Search the records for the word "binding" and copy each line in which it appears.

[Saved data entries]

· · · · · · ·

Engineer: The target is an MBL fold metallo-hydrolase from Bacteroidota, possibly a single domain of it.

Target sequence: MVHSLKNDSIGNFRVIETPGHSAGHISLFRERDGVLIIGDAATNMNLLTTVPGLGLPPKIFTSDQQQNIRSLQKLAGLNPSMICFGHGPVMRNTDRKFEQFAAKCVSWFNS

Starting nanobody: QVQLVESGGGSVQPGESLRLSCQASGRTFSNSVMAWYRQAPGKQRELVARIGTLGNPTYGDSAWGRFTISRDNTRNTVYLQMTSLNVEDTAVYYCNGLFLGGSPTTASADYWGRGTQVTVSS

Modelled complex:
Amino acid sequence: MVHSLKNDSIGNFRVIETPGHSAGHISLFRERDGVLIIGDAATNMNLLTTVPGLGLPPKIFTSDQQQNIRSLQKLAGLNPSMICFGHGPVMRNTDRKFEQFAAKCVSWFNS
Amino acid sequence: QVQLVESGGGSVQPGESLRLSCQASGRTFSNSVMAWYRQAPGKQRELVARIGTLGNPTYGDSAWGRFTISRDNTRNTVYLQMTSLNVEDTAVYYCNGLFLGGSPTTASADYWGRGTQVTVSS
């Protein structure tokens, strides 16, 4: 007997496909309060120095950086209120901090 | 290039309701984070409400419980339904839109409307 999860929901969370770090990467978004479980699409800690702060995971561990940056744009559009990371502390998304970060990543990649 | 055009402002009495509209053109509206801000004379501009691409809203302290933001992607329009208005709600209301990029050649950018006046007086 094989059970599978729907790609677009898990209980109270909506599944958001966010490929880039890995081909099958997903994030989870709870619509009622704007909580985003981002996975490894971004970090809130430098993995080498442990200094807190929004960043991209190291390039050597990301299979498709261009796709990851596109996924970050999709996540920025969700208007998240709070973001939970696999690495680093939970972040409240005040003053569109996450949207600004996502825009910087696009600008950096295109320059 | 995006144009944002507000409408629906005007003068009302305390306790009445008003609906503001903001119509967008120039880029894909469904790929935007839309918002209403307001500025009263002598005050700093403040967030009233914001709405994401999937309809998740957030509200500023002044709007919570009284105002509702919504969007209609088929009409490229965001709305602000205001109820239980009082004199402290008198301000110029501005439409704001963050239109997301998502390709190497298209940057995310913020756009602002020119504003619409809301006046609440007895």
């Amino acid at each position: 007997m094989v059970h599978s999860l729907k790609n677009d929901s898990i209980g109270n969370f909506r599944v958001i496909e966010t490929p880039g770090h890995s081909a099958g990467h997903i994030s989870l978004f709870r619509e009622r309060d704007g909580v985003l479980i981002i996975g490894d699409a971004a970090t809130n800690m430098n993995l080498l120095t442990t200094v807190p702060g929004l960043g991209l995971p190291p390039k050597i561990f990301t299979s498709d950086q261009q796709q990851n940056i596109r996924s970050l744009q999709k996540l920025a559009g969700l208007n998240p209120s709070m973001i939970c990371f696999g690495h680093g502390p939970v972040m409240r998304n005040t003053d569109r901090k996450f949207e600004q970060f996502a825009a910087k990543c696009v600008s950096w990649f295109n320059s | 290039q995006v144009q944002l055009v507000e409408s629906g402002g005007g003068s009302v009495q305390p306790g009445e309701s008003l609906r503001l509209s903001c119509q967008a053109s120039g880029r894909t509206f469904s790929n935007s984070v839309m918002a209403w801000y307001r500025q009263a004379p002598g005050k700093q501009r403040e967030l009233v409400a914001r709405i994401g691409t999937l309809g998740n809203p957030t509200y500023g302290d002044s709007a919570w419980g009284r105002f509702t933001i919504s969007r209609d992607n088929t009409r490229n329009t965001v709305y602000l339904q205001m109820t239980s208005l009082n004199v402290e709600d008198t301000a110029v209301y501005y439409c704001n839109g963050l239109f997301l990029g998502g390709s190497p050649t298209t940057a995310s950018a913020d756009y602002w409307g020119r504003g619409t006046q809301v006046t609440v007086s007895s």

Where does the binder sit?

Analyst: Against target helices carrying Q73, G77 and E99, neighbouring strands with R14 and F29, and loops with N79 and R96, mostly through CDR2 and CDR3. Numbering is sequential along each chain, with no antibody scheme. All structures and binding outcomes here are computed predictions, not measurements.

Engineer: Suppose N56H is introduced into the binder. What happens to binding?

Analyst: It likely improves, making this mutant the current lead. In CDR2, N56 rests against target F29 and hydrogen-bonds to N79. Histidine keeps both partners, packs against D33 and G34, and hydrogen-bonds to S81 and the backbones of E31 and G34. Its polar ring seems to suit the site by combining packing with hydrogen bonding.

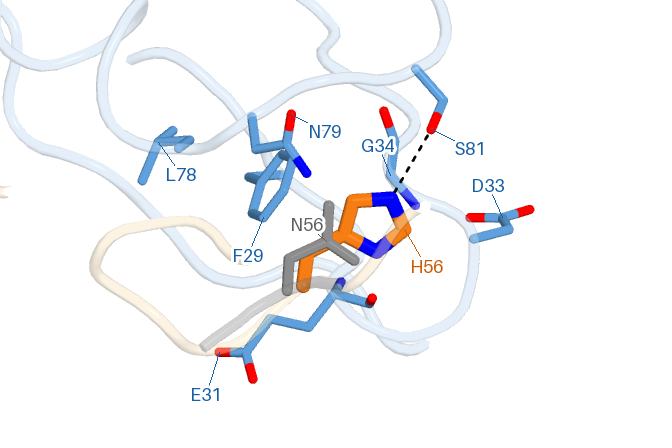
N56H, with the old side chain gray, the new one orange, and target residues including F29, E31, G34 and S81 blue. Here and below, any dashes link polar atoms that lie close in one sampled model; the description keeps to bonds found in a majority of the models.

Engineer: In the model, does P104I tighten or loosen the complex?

· · · · · · ·

> **Answer for the task**
Analyst: Against target helices carrying Q73, G77 and E99, neighbouring strands with R14 and F29, and loops with N79 and R96, mostly through CDR2 and CDR3. Numbering is sequential along each chain, with no antibody scheme. All structures and binding outcomes here are computed predictions, not measurements.
Engineer: Suppose N56H is introduced into the binder. What happens to binding?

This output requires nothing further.